Furthermore, a body weight decrease in male animals of test group 3 (10000 ppm) was observed. This was also regarded to be test substance-related and adverse. Whether or not there was a relation between the cecum findings and the body weight could not be determined. All other findings occurred either individually or were biologically equally distributed over control and treatment groups. They were considered to be incidental or spontaneous in origin and without any relation to treatment.

During numerous time intervals, food consumption in male animals of test group 1-3 (500, 2500 and 10000 ppm) was lower when compared to the control group. As no dose-response relationship occurred the changes were assessed to be incidental and not related to treatment.
In female animals, mean food consumption in female animals of test group 3 (10000 ppm) was higher during the entire study period. The higher values were caused by the animals of cage No. 16, most likely related to spilling of food out of the tray. The values of cage No. 15 were within the range typical for animals of this strain and age. Therefore, the effect was assessed as being incidental and without toxicological relevance.

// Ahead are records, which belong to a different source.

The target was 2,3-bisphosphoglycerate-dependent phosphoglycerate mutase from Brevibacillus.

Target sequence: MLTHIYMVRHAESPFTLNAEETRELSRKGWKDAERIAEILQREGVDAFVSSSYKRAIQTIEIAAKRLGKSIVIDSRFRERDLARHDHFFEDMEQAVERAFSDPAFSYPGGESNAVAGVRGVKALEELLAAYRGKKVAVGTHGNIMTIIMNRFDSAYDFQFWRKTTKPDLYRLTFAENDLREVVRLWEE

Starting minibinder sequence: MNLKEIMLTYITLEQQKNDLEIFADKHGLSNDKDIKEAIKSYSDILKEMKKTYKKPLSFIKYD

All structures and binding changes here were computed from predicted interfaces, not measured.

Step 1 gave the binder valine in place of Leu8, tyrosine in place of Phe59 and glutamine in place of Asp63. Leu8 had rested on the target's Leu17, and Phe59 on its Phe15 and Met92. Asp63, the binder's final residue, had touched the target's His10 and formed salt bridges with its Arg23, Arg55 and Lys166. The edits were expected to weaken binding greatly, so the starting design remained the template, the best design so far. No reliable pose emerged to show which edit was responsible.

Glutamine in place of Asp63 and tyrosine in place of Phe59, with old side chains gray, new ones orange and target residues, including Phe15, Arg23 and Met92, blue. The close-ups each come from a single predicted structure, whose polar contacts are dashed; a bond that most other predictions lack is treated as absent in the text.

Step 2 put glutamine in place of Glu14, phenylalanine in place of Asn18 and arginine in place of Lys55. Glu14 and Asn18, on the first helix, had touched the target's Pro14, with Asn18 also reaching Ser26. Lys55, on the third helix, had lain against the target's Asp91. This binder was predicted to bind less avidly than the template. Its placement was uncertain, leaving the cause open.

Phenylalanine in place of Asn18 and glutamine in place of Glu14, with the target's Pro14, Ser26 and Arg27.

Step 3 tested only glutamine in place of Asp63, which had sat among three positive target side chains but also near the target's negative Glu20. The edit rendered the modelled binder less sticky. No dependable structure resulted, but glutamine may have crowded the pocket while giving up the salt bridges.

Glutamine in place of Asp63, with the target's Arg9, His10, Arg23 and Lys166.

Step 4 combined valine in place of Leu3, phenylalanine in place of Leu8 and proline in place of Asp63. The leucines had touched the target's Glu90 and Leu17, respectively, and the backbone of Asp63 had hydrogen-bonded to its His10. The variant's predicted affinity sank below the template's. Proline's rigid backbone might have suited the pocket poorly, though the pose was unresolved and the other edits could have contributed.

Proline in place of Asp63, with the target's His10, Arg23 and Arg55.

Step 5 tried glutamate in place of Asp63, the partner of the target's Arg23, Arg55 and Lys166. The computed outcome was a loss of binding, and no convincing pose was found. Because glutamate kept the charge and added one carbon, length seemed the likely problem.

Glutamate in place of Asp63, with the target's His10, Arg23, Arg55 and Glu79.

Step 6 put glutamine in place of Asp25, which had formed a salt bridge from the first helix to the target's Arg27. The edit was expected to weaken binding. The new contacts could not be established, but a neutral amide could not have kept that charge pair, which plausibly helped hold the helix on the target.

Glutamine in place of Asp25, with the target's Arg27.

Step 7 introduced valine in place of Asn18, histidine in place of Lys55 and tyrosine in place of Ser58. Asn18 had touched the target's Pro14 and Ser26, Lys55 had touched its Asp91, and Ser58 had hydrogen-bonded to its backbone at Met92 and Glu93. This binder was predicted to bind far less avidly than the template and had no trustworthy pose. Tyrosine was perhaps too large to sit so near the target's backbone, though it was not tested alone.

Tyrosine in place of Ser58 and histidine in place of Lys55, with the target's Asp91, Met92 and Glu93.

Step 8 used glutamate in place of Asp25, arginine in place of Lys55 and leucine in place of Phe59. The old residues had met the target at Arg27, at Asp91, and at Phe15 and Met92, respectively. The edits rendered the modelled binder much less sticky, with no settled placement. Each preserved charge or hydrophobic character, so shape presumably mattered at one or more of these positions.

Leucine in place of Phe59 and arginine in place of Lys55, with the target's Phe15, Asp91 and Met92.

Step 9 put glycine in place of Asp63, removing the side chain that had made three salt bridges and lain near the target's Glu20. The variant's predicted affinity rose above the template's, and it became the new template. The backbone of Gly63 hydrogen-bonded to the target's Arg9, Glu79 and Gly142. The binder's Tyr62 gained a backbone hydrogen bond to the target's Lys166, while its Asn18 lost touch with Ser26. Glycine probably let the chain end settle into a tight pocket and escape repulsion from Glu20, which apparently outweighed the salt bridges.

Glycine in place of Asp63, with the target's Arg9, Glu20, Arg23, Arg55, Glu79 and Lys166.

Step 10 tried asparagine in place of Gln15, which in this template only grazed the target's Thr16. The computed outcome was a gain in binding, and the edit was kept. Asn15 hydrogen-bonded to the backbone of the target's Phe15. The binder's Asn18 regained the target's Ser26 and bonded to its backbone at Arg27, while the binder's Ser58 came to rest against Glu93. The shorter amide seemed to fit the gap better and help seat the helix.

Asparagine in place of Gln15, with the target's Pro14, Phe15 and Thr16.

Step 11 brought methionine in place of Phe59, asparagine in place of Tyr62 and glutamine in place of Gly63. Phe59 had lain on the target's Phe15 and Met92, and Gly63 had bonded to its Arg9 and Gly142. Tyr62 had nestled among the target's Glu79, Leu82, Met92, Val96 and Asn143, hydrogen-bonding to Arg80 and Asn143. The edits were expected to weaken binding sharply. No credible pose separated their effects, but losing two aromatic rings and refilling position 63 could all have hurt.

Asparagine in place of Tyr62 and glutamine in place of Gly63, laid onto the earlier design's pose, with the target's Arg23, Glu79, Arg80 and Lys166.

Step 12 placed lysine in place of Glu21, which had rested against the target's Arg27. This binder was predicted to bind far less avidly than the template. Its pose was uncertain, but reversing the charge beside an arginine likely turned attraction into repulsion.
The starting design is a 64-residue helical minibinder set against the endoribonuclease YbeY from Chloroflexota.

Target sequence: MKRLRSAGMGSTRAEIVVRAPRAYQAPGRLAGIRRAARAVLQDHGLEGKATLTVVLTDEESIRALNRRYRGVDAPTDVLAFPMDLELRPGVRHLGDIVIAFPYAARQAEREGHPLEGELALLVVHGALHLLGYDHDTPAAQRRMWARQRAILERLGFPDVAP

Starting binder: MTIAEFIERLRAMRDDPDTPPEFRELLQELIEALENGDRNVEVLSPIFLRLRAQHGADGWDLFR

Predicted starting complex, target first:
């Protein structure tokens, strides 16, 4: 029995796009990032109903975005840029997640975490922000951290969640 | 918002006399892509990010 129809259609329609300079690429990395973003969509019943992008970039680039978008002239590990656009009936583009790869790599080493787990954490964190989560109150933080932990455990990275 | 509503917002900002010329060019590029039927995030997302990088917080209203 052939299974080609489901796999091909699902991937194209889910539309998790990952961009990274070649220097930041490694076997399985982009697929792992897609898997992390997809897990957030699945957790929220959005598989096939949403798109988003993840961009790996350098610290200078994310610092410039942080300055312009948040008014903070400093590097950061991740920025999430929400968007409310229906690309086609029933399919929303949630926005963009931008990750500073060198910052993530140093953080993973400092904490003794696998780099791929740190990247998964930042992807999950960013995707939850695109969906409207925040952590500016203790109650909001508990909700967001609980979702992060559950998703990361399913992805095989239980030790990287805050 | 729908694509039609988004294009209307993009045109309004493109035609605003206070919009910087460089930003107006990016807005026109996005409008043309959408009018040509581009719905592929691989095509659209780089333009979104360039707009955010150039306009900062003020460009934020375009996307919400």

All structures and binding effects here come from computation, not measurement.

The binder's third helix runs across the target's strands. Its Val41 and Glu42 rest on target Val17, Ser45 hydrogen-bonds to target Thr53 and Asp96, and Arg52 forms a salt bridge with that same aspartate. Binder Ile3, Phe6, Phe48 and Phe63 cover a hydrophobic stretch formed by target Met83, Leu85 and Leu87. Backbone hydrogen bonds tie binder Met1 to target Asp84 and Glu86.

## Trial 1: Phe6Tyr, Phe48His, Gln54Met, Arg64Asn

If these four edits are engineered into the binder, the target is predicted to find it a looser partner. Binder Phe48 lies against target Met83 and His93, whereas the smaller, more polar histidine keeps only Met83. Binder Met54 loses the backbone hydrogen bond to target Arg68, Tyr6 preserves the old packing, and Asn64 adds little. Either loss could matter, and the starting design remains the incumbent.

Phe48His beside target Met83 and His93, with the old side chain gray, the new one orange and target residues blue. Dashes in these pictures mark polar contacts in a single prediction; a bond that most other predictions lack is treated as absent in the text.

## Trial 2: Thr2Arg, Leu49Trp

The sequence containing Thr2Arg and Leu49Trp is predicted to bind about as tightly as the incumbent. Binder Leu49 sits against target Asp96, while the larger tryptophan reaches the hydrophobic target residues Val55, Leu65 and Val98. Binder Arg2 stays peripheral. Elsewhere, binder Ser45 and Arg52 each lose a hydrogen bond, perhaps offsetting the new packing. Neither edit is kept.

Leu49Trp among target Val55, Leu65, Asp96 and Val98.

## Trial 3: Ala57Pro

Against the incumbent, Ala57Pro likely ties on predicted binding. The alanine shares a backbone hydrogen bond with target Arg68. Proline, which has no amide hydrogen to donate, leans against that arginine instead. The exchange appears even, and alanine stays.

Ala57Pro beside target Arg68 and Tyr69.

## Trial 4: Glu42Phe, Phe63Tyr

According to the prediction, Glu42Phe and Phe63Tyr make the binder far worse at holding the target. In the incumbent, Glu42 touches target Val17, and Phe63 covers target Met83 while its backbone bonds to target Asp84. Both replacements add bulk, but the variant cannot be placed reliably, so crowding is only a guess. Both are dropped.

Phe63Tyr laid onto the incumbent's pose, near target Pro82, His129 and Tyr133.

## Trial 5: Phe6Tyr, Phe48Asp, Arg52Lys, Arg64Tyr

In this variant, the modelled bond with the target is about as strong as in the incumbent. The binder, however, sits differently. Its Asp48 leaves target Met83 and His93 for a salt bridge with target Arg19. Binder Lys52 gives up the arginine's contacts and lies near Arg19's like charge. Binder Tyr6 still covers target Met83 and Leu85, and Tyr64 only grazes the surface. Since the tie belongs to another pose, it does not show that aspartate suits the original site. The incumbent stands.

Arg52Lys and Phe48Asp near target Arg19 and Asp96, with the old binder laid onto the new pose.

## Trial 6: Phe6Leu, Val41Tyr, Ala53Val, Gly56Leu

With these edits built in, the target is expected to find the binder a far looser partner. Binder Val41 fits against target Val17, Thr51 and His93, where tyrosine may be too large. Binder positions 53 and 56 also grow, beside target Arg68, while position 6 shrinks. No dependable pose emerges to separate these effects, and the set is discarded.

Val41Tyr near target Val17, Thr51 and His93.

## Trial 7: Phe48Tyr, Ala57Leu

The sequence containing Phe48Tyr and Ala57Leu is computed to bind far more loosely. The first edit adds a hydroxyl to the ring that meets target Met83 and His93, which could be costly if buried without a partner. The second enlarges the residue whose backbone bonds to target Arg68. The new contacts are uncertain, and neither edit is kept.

Specifically. three males (Nos. 31, 32 and 39) and three females (Nos. 72, 73 and 75) of test group 3 (10000 ppm) revealed a slight infiltration of the mucosa of mixed cells (granulocytes, macrophages and lymphocytes). The same animals also showed a submucosal edema, with occasionally inflammatory cells of the mucosa infiltrating the edematous submucosa. This finding was regarded to be an inflammation of the cecum and treatment related.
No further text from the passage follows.